During the July Uprising in Bangladesh in 2024, which led to the fall of the then ruling authoritarian government, the slogan was widely used. As a result, it regained significant popularity in Bangladesh and continued to be used extensively in public gatherings in the following years.

== Controversy ==
On 21 February 2026, marking Language Movement Day and International Mother Language Day, Minister for Power, Energy and Mineral Resources Iqbal Hassan Mahmood criticized the slogan "Inquilab Zindabad", claiming it was not part of the Bangla language.
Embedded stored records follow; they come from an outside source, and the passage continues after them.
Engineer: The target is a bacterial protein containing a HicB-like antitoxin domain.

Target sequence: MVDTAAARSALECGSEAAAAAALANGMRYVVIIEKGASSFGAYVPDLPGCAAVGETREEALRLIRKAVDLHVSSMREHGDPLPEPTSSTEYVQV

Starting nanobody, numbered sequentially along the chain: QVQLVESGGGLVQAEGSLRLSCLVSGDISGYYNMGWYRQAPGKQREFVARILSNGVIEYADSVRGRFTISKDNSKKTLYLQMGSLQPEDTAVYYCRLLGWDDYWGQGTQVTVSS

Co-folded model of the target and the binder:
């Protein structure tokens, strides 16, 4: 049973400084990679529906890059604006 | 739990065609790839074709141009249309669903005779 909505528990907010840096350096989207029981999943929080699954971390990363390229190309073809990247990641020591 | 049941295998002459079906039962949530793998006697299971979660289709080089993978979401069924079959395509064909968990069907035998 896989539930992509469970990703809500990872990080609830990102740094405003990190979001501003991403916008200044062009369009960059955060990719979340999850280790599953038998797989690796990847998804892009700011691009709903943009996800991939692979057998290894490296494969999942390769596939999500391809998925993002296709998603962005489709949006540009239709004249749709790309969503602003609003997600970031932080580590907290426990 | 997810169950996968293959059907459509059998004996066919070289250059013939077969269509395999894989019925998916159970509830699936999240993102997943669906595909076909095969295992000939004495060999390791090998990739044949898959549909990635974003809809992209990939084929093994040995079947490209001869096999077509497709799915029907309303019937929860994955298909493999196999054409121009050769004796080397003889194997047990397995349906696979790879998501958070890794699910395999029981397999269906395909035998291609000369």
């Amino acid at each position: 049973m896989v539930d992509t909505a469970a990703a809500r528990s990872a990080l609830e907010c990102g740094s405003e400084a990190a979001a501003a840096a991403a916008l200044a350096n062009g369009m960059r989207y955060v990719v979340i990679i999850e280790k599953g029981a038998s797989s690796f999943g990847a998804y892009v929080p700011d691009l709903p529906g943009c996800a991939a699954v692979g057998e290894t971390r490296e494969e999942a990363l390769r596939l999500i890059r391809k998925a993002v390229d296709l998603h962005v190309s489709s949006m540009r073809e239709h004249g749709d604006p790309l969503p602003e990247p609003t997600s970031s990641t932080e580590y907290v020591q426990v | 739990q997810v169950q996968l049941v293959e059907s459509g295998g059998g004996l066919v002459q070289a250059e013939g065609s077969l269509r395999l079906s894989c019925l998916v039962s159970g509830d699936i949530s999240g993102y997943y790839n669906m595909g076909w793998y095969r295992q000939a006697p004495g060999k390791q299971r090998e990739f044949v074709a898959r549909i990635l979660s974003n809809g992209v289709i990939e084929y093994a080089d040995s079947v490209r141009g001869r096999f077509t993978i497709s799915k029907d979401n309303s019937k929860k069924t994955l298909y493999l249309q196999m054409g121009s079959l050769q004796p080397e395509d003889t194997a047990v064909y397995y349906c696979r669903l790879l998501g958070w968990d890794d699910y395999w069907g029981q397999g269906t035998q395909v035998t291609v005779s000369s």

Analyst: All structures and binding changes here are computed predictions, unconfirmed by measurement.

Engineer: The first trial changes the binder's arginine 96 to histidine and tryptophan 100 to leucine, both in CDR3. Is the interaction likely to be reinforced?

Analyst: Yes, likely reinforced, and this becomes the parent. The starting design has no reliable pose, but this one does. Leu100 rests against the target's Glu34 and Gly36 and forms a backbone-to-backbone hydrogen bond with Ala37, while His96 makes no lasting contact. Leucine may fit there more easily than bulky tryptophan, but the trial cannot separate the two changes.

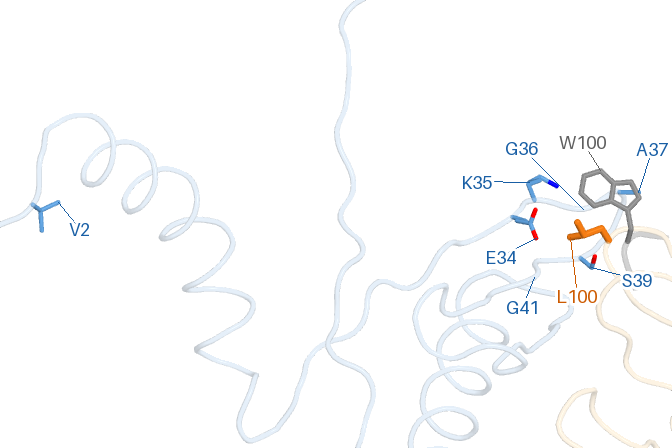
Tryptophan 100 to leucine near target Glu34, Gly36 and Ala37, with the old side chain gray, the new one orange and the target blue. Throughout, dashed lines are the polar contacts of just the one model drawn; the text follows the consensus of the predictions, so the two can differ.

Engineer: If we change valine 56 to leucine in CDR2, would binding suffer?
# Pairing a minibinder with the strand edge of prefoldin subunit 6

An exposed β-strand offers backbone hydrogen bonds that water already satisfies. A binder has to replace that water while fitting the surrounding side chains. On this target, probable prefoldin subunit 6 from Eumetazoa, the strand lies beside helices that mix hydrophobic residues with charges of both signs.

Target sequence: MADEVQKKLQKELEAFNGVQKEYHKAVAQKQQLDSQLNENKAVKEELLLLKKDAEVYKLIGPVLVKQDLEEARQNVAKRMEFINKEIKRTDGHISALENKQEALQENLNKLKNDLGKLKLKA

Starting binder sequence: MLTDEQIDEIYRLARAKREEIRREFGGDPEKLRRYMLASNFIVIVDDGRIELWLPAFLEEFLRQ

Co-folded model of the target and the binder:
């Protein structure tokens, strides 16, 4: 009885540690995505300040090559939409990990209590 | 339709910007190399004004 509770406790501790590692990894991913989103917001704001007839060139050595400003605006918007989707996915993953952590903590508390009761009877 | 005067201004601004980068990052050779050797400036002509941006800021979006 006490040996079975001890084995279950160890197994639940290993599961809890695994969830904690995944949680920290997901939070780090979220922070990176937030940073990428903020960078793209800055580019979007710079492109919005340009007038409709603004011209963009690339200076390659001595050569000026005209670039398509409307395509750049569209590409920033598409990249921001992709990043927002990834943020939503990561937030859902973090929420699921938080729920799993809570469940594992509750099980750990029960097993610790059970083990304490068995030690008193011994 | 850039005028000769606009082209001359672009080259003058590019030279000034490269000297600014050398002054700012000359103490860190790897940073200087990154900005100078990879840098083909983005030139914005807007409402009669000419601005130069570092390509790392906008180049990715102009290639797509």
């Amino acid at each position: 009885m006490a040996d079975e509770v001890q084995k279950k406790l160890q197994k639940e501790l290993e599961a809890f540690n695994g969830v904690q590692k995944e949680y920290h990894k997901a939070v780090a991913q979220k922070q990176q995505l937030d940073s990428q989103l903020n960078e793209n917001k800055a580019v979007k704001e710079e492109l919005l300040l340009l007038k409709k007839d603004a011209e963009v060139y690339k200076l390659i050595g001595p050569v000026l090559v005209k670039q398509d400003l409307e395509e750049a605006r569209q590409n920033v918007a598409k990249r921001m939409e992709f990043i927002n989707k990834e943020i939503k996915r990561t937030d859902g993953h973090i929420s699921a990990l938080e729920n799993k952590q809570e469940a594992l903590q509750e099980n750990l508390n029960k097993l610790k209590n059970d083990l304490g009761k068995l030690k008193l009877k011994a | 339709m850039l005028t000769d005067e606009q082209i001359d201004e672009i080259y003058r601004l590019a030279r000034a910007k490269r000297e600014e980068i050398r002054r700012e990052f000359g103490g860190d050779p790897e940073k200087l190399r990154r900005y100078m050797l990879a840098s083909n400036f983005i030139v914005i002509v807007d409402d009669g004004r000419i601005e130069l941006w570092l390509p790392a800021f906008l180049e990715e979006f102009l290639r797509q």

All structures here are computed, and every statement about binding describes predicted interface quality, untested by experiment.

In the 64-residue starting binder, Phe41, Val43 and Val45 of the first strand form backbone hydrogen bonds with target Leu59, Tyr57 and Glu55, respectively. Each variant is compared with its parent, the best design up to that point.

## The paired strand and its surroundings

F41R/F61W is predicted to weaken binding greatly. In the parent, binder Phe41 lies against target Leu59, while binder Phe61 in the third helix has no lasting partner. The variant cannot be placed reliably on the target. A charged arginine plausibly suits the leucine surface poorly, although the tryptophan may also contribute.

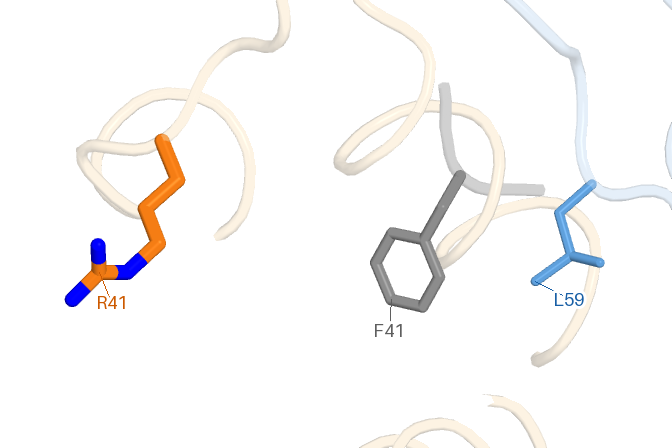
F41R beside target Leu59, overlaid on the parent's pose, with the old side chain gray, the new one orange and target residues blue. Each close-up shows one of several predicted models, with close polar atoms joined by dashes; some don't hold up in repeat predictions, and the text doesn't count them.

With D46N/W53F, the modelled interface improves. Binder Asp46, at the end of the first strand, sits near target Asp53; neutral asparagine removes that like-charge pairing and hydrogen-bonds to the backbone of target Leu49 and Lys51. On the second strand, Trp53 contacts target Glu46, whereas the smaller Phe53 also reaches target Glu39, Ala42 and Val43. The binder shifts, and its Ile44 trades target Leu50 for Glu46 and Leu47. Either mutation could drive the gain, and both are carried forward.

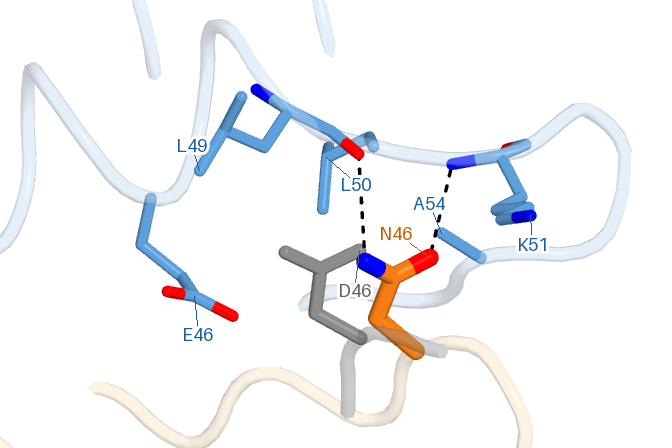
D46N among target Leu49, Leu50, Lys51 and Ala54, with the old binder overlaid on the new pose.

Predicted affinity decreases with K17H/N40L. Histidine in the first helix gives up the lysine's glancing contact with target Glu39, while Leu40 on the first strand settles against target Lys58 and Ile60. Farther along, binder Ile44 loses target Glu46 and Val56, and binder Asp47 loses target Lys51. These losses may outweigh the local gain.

He said,

If the people of Bangladesh truly embraced Bangla as their mother tongue, then slogans such as "Inquilab Zindabad" could not continue. "Inquilab Zindabad" has no connection with the Bangla language, and it is the language of those who once attempted to deprive Bengalis of their right to speak their mother tongue and failure to properly understand and value Bangla had hindered the development of nationalism. Referring to younger generations, if people had reflected more deeply on the language, Gen Z would not be chanting "Inquilab", by adding that the hearing of the slogan "Inquilab Zindabad" made "heart bleed". The words such as "Inquilab Zindabad", "Inquilab Moncho" and "Azadi" were increasingly being heard in public discourse, and it is asserted that they have no connection with Bangla.
— Iqbal Hassan Mahmood

His remarks drew widespread protests and criticism from politicians and student leaders, who argued the slogan was historically linked to the July Uprising, defending it as part of the nation's political and cultural history. Bangladesh Jamaat-e-Islami opposed his comments, stating that "Inquilab Zindabad is not the exclusive slogan of any particular group but a symbol of protest against exploitation, injustice, and autocratic rule." The National Citizen Party, Hefazat-e-Islam, and other political parties also criticised his remarks.